OIL PRICES PASS $90 AS MIDEAST WAR ESCALATES

The price of benchmark Brent crude oil broke through $90 on 13 October as Israel prepared to launch an armed assault in Gaza and speculation grew that Iran might intervene on behalf of terrorist group Hamas.

“We’re headed to $100 a barrel this quarter, no matter what,” analyst Joe DeLaura at consulting firm Rabobank said to the Financial Times. “No one in the right frame of mind will hold a short position in oil when Israel…threatens a massive escalation.”

Still, markets have not yet priced in a wider war. “Otherwise, we would be higher in oil and way, way higher in gas,” consultant David Hewitt at Hewitt Energy Perspectives told the FT

The conflict has not immediately affected the region’s oil production and is unlikely to “trigger a substantial surge” in oil prices this year, JPMorgan analysts wrote in a note, but that could change if the U.S. strictly enforces clamps on Iran’s oil exports or if the conflict disrupts oil traffic through the Strait of Hormuz, a crucial transit point for the Mideast’s oil exports.

Israel’s march into Gaza could bring other factions, such as the militantly anti-Israel Hezbollah, into the conflict. Iran is known to fund and support Hezbollah.
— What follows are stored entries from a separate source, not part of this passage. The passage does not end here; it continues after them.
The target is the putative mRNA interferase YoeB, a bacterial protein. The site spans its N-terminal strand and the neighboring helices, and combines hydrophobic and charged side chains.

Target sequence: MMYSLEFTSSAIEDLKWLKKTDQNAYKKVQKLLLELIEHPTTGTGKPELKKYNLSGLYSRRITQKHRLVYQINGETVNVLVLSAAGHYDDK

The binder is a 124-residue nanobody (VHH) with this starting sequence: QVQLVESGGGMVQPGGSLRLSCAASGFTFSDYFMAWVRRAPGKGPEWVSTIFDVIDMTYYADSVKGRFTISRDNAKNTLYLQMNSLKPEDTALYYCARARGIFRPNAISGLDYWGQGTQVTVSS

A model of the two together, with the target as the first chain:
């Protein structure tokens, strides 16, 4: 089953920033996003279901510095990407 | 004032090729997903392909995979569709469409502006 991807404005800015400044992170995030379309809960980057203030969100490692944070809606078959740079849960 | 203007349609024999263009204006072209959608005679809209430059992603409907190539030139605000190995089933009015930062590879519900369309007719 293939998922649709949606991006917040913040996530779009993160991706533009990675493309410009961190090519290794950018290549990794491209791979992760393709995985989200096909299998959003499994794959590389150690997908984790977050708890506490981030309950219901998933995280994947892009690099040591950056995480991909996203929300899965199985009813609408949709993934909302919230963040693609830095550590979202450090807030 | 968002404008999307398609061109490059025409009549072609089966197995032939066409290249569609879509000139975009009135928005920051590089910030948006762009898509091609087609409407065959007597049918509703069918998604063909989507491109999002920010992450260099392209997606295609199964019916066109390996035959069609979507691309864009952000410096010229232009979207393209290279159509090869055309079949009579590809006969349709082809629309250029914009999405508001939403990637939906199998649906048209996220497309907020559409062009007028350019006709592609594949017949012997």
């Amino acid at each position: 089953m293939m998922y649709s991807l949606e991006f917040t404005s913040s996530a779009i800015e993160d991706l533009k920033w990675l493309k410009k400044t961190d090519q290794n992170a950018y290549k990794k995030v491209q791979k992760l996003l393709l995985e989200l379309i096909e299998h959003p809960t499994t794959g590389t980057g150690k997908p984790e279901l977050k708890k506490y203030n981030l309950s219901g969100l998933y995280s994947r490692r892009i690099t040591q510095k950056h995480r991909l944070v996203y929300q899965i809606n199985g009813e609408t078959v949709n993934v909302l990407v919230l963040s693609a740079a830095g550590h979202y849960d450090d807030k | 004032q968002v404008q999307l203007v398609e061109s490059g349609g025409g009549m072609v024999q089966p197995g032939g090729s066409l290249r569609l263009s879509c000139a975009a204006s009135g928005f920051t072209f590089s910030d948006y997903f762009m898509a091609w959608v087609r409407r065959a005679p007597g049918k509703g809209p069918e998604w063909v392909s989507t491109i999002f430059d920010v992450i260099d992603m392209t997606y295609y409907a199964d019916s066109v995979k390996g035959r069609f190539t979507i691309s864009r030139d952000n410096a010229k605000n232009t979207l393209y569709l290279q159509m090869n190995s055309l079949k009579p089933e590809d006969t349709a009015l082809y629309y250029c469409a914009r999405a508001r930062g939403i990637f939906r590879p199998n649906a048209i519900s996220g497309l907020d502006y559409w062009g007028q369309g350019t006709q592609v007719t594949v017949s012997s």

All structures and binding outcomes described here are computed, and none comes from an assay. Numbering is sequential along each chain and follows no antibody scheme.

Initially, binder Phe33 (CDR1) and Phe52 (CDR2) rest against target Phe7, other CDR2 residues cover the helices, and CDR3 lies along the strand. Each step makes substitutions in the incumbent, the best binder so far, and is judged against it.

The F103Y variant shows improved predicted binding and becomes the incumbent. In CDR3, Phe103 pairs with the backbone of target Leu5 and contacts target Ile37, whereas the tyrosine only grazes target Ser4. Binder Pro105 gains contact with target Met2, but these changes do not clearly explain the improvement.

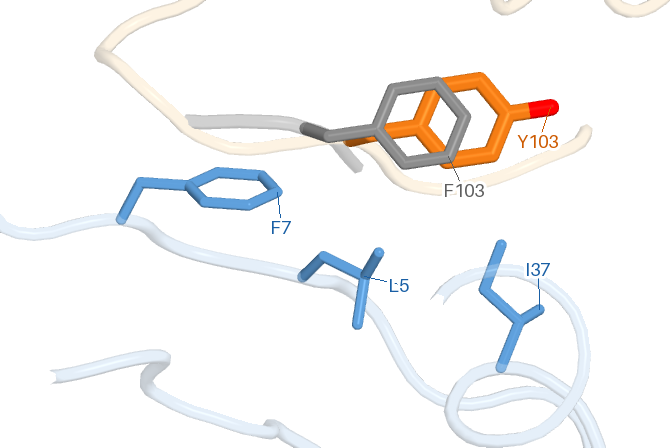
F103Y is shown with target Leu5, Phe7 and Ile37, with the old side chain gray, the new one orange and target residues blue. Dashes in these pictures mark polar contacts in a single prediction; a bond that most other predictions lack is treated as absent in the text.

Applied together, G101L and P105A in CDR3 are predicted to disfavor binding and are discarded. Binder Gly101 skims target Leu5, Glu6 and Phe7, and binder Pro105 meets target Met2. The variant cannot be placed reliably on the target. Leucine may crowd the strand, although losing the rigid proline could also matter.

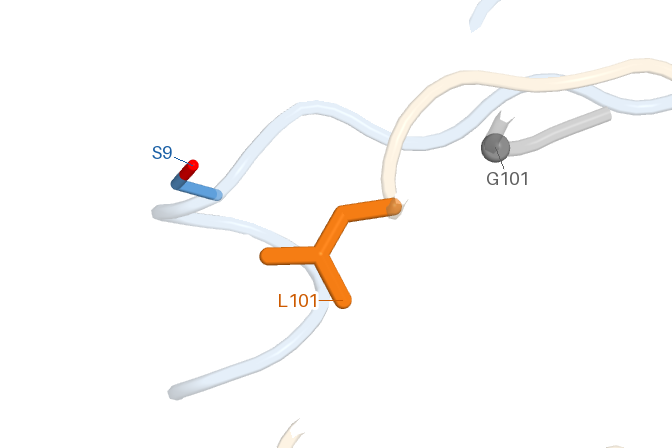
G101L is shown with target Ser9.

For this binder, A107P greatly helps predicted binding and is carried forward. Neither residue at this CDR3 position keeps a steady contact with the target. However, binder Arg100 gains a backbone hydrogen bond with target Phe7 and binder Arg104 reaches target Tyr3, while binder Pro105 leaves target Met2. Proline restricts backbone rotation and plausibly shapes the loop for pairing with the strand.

“Cutting off water, food, electricity, and medicine for Gaza is an organized war crime which could cause reactions by others in the ‘axis of resistance’,” Iran’s foreign ministry warned on 12 October.

“Markets will remain on tenterhooks as the crisis unfolds,” the International Energy Agency warned in a note last week. 

TREND FORECAST: The Mideast war is unlikely to be short; wars involving guerilla and terror groups never have been.

The longer the conflict slogs on, the more likely it is that other players will become involved. Hezbollah is already mustering fighters on the Lebanese border and Iran has made statements indicating its continued support for Hamas.

Markets dislike uncertainty. The longer the war lasts, the longer oil prices will remain high. 

If Iran becomes overtly involved in the conflict, the Strait of Hormuz – a key bottleneck for oil shipments out of the Middle East – becomes threatened: Iran has the greatest land mass along the Persian Gulf and could shut the strait if it chooses to. In the past, it has attacked ships transiting the strait.

Iran’s decision whether to step in will be key to the direction and duration of the war—and to those of oil’s price and, therefore, the global economy.